Tienen miedo porque es una situación no habitual que los lleva a la reflexión. Y precisamente por eso, porque nos ayuda a reflexionar el silencio es de gran ayuda, pero no saben cómo gestionarlo. Hay miedo a entrar en el propio yo, en la propia conciencia, y por eso hay poca experiencia de lo que supone buscar el silencio. Buscarlo para algo productivo, no solo para un descanso nocturno o una buena siesta. Necesitamos el silencio para pensar. Pero son muchos quienes llevan el móvil conectado en todos los momentos del día.

“El mero callar no procura por sí mismo silencio, -escribe Ratzinger- pues bien puede ocurrir que un hombre exteriormente mudo se halle interiormente desgarrado por la inquietud que le producen las cosas. Alguien puede callar y tener un ruido intranquilizador dentro de sí. Encontrar el silencio significa descubrir un nuevo orden interior”[1]. Y esta es la cuestión pendiente, lo que realmente preocupa, observar a tantas personas que necesitan ruido, tienen miedo a la reflexión.

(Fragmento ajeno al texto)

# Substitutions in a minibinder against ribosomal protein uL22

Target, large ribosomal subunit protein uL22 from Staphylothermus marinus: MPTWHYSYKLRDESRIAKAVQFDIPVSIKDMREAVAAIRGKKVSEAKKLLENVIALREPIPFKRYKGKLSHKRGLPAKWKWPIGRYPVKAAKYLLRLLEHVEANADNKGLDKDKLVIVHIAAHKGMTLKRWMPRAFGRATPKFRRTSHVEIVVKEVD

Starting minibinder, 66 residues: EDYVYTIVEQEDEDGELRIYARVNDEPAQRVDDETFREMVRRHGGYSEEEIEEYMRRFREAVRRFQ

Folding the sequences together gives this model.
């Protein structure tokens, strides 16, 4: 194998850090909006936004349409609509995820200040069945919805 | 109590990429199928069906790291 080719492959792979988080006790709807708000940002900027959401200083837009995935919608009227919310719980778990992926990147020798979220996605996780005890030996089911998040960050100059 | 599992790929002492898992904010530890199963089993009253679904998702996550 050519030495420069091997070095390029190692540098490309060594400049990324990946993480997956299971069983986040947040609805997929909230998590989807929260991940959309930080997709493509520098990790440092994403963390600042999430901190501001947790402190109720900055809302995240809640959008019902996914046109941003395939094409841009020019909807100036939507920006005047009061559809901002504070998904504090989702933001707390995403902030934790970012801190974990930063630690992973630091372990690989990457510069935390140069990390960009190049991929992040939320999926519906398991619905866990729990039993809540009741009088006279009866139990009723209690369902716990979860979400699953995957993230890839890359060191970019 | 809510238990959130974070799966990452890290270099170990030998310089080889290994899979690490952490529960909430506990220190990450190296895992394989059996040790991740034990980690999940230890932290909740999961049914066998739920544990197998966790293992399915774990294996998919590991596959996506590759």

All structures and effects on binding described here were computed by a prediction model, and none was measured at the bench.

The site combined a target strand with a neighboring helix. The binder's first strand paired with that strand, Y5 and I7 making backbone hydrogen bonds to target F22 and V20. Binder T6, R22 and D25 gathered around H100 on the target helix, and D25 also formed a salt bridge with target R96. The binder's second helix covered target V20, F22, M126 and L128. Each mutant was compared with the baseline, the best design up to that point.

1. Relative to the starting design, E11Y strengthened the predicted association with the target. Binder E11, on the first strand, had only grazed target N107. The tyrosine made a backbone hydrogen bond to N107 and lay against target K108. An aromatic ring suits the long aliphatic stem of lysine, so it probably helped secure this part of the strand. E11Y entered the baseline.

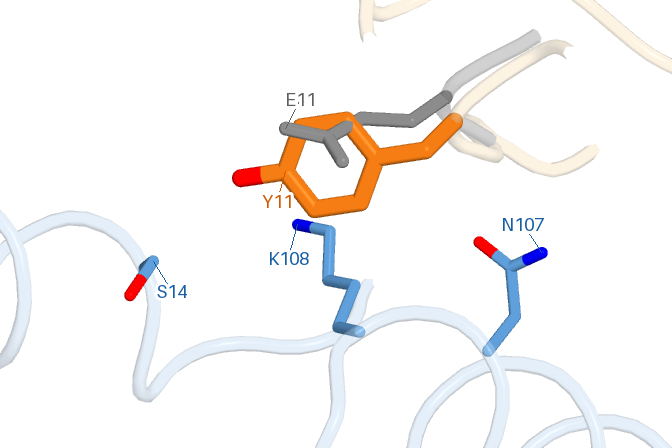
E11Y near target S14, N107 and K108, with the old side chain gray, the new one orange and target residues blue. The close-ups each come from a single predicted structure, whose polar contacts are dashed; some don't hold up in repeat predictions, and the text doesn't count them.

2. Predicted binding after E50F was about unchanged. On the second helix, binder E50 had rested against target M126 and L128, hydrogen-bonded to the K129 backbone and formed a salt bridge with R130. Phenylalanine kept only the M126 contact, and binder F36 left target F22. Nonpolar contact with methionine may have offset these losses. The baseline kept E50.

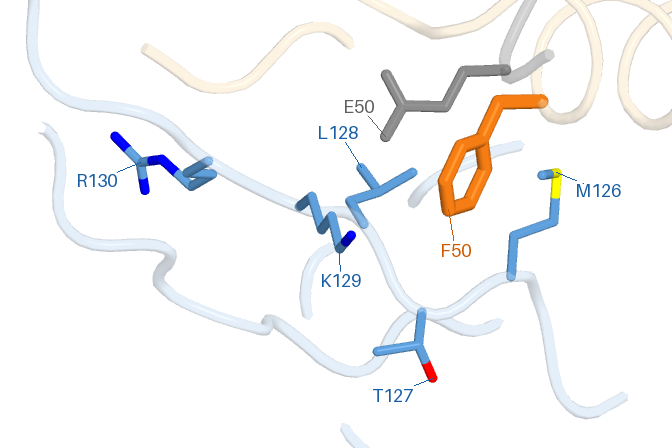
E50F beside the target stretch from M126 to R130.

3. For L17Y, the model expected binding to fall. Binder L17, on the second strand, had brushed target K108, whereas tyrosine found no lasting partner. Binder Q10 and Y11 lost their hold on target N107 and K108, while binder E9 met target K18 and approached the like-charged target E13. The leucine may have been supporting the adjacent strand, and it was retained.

Muchos no saben ni siquiera que es eso del silencio, porque aunque esté callado en su casa, casi siempre hay un vecino con la televisión demasiado alta o, aunque sea hora de dormir, tenemos un aparato doméstico sonando toda la noche. El concepto de silencio se adquiere en la soledad de la naturaleza. En la montaña hay momentos sobrecogedores, maravillosos, porque se oye el silencio. Es una experiencia que no se puede explicar.

En esa soledad un pájaro que canta no es obstáculo, no interrumpe el silencio. Tampoco un arroyo que baja bravo por los pequeños valles, en época de deshielo. El ruido de la naturaleza no te impide la reflexión, entrar en ti mismo. Más bien ayuda. “El silencio significa desarrollar el sentido interior, el sentido de la conciencia, el sentido de lo eterno que reside en nosotros, la capacidad de oír a Dios” (p. 483). Por eso nos han advertido tantas veces de la importancia del silencio para poder rezar.

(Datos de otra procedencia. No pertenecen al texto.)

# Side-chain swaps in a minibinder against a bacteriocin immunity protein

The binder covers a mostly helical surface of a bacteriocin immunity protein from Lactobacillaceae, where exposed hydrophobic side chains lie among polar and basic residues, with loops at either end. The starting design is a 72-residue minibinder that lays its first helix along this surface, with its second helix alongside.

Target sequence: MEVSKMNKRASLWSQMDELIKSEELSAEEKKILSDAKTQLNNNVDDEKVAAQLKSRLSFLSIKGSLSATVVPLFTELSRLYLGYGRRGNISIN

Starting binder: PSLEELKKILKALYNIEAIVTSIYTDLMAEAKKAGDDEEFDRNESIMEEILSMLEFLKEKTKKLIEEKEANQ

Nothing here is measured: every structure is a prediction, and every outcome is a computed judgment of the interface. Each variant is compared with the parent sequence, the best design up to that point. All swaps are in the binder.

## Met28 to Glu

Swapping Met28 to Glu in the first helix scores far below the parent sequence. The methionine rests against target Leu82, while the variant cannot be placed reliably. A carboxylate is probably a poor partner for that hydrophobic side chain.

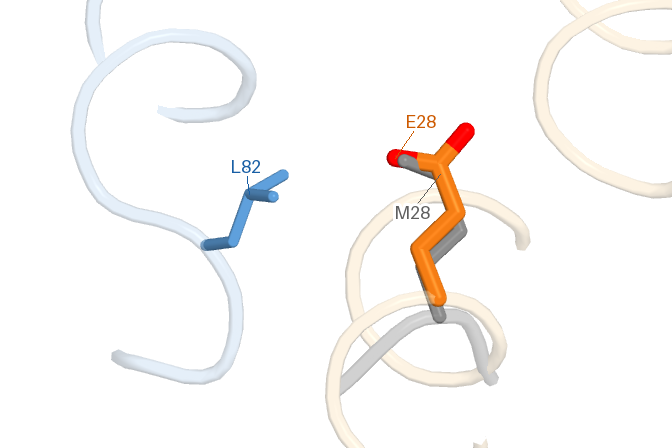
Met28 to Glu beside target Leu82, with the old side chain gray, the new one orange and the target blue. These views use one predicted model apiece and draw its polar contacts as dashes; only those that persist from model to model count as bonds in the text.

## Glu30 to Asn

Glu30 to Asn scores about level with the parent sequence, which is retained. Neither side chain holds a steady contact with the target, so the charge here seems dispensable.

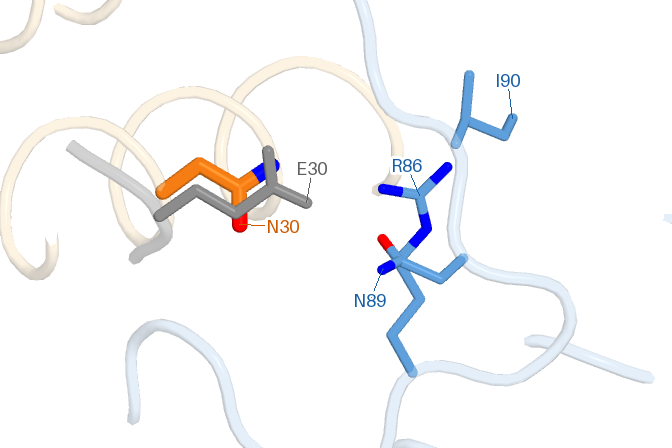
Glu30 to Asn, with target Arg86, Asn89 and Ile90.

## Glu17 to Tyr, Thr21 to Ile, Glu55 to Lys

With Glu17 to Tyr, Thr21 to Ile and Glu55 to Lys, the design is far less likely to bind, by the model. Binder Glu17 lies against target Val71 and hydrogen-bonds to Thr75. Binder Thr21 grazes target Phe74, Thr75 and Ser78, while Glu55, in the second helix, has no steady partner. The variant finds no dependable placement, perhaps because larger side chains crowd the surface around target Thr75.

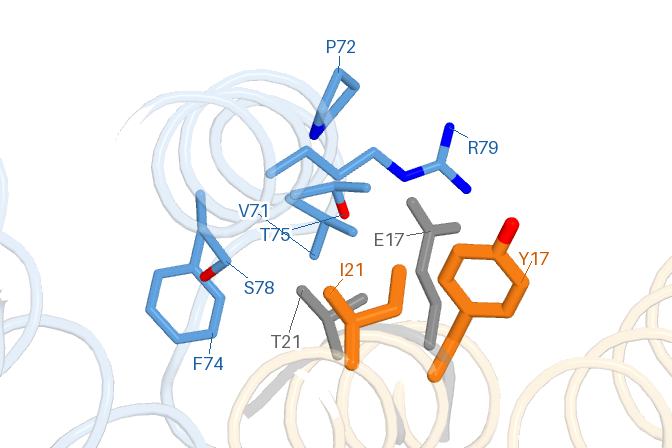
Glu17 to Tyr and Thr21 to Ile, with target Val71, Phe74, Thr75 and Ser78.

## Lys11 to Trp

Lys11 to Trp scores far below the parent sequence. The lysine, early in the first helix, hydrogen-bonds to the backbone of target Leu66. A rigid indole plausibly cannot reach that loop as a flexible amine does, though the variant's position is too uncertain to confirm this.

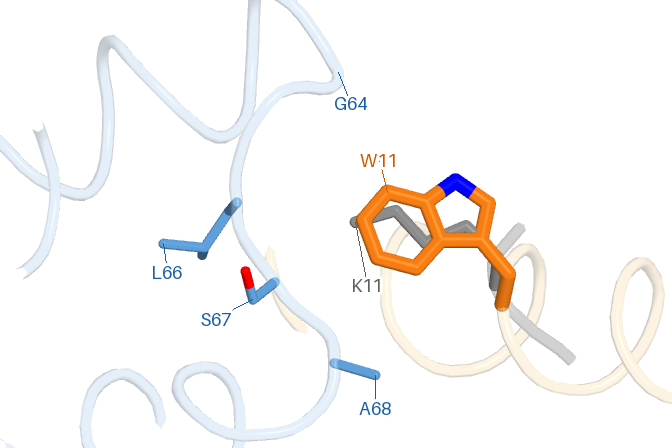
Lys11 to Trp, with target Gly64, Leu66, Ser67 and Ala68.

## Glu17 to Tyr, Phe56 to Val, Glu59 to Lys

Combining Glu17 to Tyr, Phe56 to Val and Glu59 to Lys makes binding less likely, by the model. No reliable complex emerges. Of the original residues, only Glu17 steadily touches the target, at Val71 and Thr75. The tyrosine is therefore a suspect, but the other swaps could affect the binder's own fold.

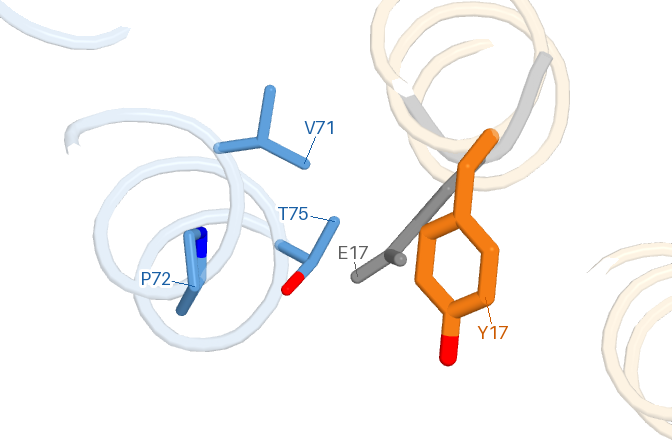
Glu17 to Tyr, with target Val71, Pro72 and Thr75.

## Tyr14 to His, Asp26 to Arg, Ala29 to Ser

La oración vocal, la oración de petición, se puede desarrollar perfectamente en medio del tráfico, en cualquier circunstancia. Pero la oración mental, que supone oír a Dios necesita un recogimiento que no se encuentra en cualquier lugar. Pero en medio de la ciudad bulliciosa y ruidosa tenemos nuestros reductos. Esos lugares donde predomina el silencio. Delante del sagrario en cualquier iglesia, especialmente en esas capillas de adoración, que son pequeños lugares en los que no se hace otra cosa que estar en silencio con Jesús sacramentado.

Leí hace poco que aumentan en nuestro país las capillas con adoración 24 horas al día. Hasta hace poco se hablaba de 65, ahora ya son 70, de los que tengamos constancia. Es muy de agradecer que las diócesis, las parroquias nos faciliten esas opciones tan útiles y tan a mano. En esos lugares y en otros en los que conseguimos recogimiento nos encontramos, en nuestro interior, con Dios. Es una ayuda imprescindible para la vida interior.